What to do:
Repeat all the data exactly, and where a record holds a picture, leave that picture out.

※ ※ ※

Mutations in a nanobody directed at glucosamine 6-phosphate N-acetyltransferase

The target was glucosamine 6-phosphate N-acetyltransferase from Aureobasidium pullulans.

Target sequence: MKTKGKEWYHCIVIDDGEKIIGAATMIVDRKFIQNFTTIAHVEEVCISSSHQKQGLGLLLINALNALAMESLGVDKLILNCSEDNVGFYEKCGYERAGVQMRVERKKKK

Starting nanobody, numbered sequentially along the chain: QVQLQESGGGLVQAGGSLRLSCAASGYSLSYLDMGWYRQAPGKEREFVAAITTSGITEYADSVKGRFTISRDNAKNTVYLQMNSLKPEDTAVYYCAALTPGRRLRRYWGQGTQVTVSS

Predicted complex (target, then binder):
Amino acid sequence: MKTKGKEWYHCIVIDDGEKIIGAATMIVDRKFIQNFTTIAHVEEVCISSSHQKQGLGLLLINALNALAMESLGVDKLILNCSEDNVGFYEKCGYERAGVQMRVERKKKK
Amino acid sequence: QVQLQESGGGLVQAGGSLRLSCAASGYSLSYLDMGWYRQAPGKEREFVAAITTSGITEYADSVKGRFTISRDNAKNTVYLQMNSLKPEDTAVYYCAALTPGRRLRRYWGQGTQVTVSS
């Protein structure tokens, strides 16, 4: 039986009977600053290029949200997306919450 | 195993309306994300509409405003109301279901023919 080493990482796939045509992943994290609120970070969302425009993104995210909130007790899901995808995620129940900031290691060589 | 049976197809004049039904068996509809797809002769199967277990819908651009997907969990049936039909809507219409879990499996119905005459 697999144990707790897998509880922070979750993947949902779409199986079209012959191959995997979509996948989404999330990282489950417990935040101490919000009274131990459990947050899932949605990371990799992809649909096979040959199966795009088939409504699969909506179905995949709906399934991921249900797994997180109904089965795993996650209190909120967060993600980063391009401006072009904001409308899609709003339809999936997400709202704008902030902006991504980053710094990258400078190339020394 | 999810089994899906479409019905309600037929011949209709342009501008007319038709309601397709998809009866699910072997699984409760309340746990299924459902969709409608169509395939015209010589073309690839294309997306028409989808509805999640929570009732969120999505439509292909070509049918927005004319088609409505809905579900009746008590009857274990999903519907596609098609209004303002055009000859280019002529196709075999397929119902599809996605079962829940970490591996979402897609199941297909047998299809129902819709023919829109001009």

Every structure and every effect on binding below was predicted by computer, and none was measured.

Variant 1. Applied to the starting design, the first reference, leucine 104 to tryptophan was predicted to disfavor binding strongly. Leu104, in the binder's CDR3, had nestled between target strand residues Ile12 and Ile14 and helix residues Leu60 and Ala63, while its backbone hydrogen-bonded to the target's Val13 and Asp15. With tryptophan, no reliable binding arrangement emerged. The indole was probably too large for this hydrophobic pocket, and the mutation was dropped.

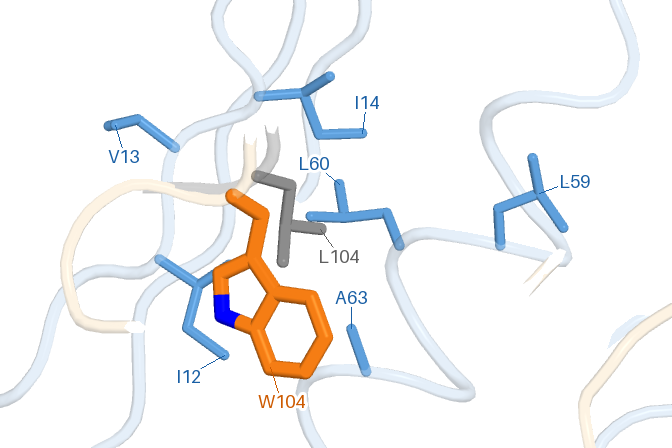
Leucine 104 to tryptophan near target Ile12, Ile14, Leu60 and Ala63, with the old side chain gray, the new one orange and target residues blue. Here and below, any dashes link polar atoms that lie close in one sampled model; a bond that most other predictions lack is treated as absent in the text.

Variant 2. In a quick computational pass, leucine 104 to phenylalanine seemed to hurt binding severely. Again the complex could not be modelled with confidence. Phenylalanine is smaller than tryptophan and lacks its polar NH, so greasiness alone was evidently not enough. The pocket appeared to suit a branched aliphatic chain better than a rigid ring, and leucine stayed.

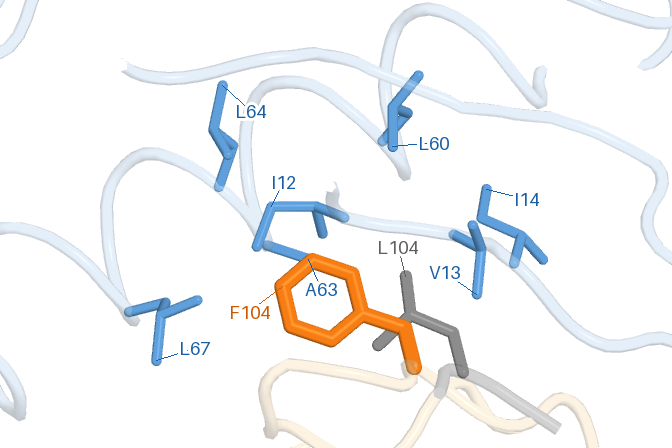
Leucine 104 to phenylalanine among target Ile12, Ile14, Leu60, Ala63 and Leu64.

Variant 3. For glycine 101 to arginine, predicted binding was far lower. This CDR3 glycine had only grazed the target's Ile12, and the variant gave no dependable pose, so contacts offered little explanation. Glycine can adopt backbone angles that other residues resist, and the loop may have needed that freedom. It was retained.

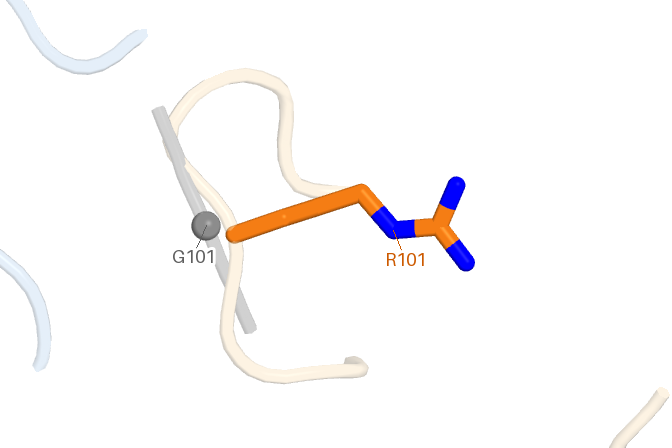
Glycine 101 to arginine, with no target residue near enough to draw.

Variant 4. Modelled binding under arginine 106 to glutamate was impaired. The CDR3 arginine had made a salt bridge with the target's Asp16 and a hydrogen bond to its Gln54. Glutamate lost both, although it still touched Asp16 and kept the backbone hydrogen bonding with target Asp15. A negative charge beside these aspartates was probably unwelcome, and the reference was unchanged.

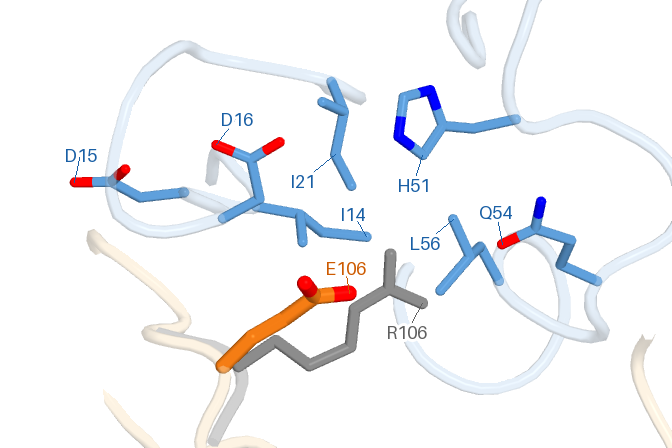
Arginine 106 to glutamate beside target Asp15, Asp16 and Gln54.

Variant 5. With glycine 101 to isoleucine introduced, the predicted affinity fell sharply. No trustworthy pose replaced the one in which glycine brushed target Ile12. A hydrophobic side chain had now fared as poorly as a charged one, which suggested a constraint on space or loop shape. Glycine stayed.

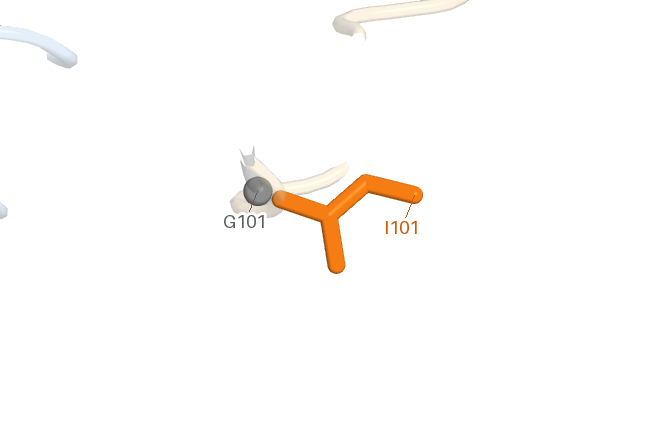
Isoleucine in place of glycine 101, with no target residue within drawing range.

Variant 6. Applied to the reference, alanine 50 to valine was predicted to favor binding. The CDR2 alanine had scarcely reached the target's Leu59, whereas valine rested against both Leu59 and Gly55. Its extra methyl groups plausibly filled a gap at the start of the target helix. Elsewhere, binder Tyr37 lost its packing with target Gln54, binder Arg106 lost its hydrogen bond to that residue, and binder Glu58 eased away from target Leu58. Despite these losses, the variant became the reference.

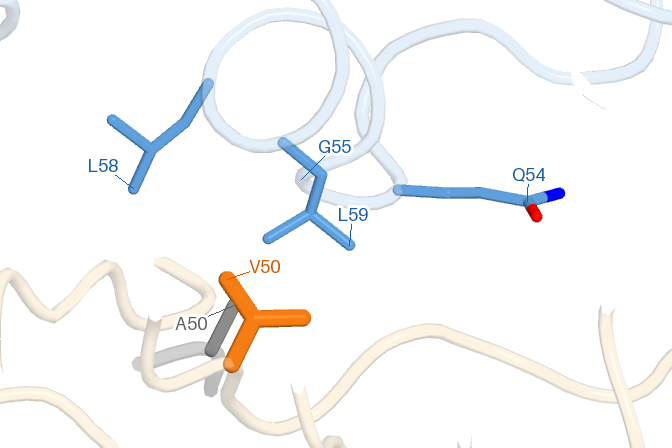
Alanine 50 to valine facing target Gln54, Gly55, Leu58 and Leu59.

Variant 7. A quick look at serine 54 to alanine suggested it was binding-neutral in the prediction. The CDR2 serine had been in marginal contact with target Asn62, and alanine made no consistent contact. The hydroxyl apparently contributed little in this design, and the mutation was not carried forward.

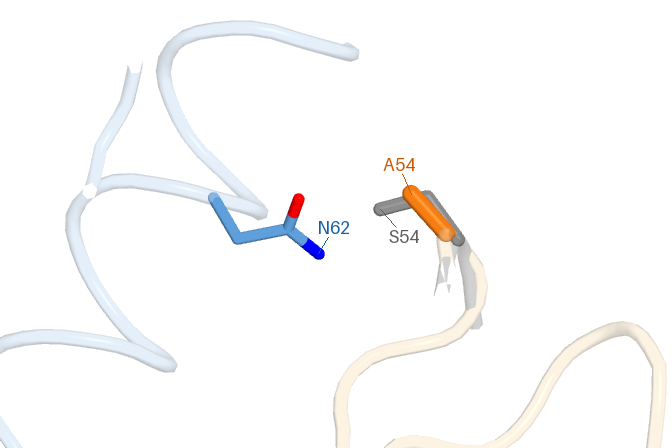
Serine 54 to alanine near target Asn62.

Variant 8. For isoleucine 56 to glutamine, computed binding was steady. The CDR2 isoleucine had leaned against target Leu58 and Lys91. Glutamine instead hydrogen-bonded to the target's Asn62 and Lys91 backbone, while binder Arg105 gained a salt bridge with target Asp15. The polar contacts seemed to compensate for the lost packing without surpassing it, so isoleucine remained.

※ ※ ※

Problem solution:
Mutations in a nanobody directed at glucosamine 6-phosphate N-acetyltransferase

The target was glucosamine 6-phosphate N-acetyltransferase from Aureobasidium pullulans.

Target sequence: MKTKGKEWYHCIVIDDGEKIIGAATMIVDRKFIQNFTTIAHVEEVCISSSHQKQGLGLLLINALNALAMESLGVDKLILNCSEDNVGFYEKCGYERAGVQMRVERKKKK

Starting nanobody, numbered sequentially along the chain: QVQLQESGGGLVQAGGSLRLSCAASGYSLSYLDMGWYRQAPGKEREFVAAITTSGITEYADSVKGRFTISRDNAKNTVYLQMNSLKPEDTAVYYCAALTPGRRLRRYWGQGTQVTVSS

Predicted complex (target, then binder):
Amino acid sequence: MKTKGKEWYHCIVIDDGEKIIGAATMIVDRKFIQNFTTIAHVEEVCISSSHQKQGLGLLLINALNALAMESLGVDKLILNCSEDNVGFYEKCGYERAGVQMRVERKKKK
Amino acid sequence: QVQLQESGGGLVQAGGSLRLSCAASGYSLSYLDMGWYRQAPGKEREFVAAITTSGITEYADSVKGRFTISRDNAKNTVYLQMNSLKPEDTAVYYCAALTPGRRLRRYWGQGTQVTVSS
């Protein structure tokens, strides 16, 4: 039986009977600053290029949200997306919450 | 195993309306994300509409405003109301279901023919 080493990482796939045509992943994290609120970070969302425009993104995210909130007790899901995808995620129940900031290691060589 | 049976197809004049039904068996509809797809002769199967277990819908651009997907969990049936039909809507219409879990499996119905005459 697999144990707790897998509880922070979750993947949902779409199986079209012959191959995997979509996948989404999330990282489950417990935040101490919000009274131990459990947050899932949605990371990799992809649909096979040959199966795009088939409504699969909506179905995949709906399934991921249900797994997180109904089965795993996650209190909120967060993600980063391009401006072009904001409308899609709003339809999936997400709202704008902030902006991504980053710094990258400078190339020394 | 999810089994899906479409019905309600037929011949209709342009501008007319038709309601397709998809009866699910072997699984409760309340746990299924459902969709409608169509395939015209010589073309690839294309997306028409989808509805999640929570009732969120999505439509292909070509049918927005004319088609409505809905579900009746008590009857274990999903519907596609098609209004303002055009000859280019002529196709075999397929119902599809996605079962829940970490591996979402897609199941297909047998299809129902819709023919829109001009």

Every structure and every effect on binding below was predicted by computer, and none was measured.

Variant 1. Applied to the starting design, the first reference, leucine 104 to tryptophan was predicted to disfavor binding strongly. Leu104, in the binder's CDR3, had nestled between target strand residues Ile12 and Ile14 and helix residues Leu60 and Ala63, while its backbone hydrogen-bonded to the target's Val13 and Asp15. With tryptophan, no reliable binding arrangement emerged. The indole was probably too large for this hydrophobic pocket, and the mutation was dropped.

Leucine 104 to tryptophan near target Ile12, Ile14, Leu60 and Ala63, with the old side chain gray, the new one orange and target residues blue. Here and below, any dashes link polar atoms that lie close in one sampled model; a bond that most other predictions lack is treated as absent in the text.

Variant 2. In a quick computational pass, leucine 104 to phenylalanine seemed to hurt binding severely. Again the complex could not be modelled with confidence. Phenylalanine is smaller than tryptophan and lacks its polar NH, so greasiness alone was evidently not enough. The pocket appeared to suit a branched aliphatic chain better than a rigid ring, and leucine stayed.

Leucine 104 to phenylalanine among target Ile12, Ile14, Leu60, Ala63 and Leu64.

Variant 3. For glycine 101 to arginine, predicted binding was far lower. This CDR3 glycine had only grazed the target's Ile12, and the variant gave no dependable pose, so contacts offered little explanation. Glycine can adopt backbone angles that other residues resist, and the loop may have needed that freedom. It was retained.

Glycine 101 to arginine, with no target residue near enough to draw.

Variant 4. Modelled binding under arginine 106 to glutamate was impaired. The CDR3 arginine had made a salt bridge with the target's Asp16 and a hydrogen bond to its Gln54. Glutamate lost both, although it still touched Asp16 and kept the backbone hydrogen bonding with target Asp15. A negative charge beside these aspartates was probably unwelcome, and the reference was unchanged.

Arginine 106 to glutamate beside target Asp15, Asp16 and Gln54.

Variant 5. With glycine 101 to isoleucine introduced, the predicted affinity fell sharply. No trustworthy pose replaced the one in which glycine brushed target Ile12. A hydrophobic side chain had now fared as poorly as a charged one, which suggested a constraint on space or loop shape. Glycine stayed.

Isoleucine in place of glycine 101, with no target residue within drawing range.

Variant 6. Applied to the reference, alanine 50 to valine was predicted to favor binding. The CDR2 alanine had scarcely reached the target's Leu59, whereas valine rested against both Leu59 and Gly55. Its extra methyl groups plausibly filled a gap at the start of the target helix. Elsewhere, binder Tyr37 lost its packing with target Gln54, binder Arg106 lost its hydrogen bond to that residue, and binder Glu58 eased away from target Leu58. Despite these losses, the variant became the reference.

Alanine 50 to valine facing target Gln54, Gly55, Leu58 and Leu59.

Variant 7. A quick look at serine 54 to alanine suggested it was binding-neutral in the prediction. The CDR2 serine had been in marginal contact with target Asn62, and alanine made no consistent contact. The hydroxyl apparently contributed little in this design, and the mutation was not carried forward.

Serine 54 to alanine near target Asn62.

Variant 8. For isoleucine 56 to glutamine, computed binding was steady. The CDR2 isoleucine had leaned against target Leu58 and Lys91. Glutamine instead hydrogen-bonded to the target's Asn62 and Lys91 backbone, while binder Arg105 gained a salt bridge with target Asp15. The polar contacts seemed to compensate for the lost packing without surpassing it, so isoleucine remained.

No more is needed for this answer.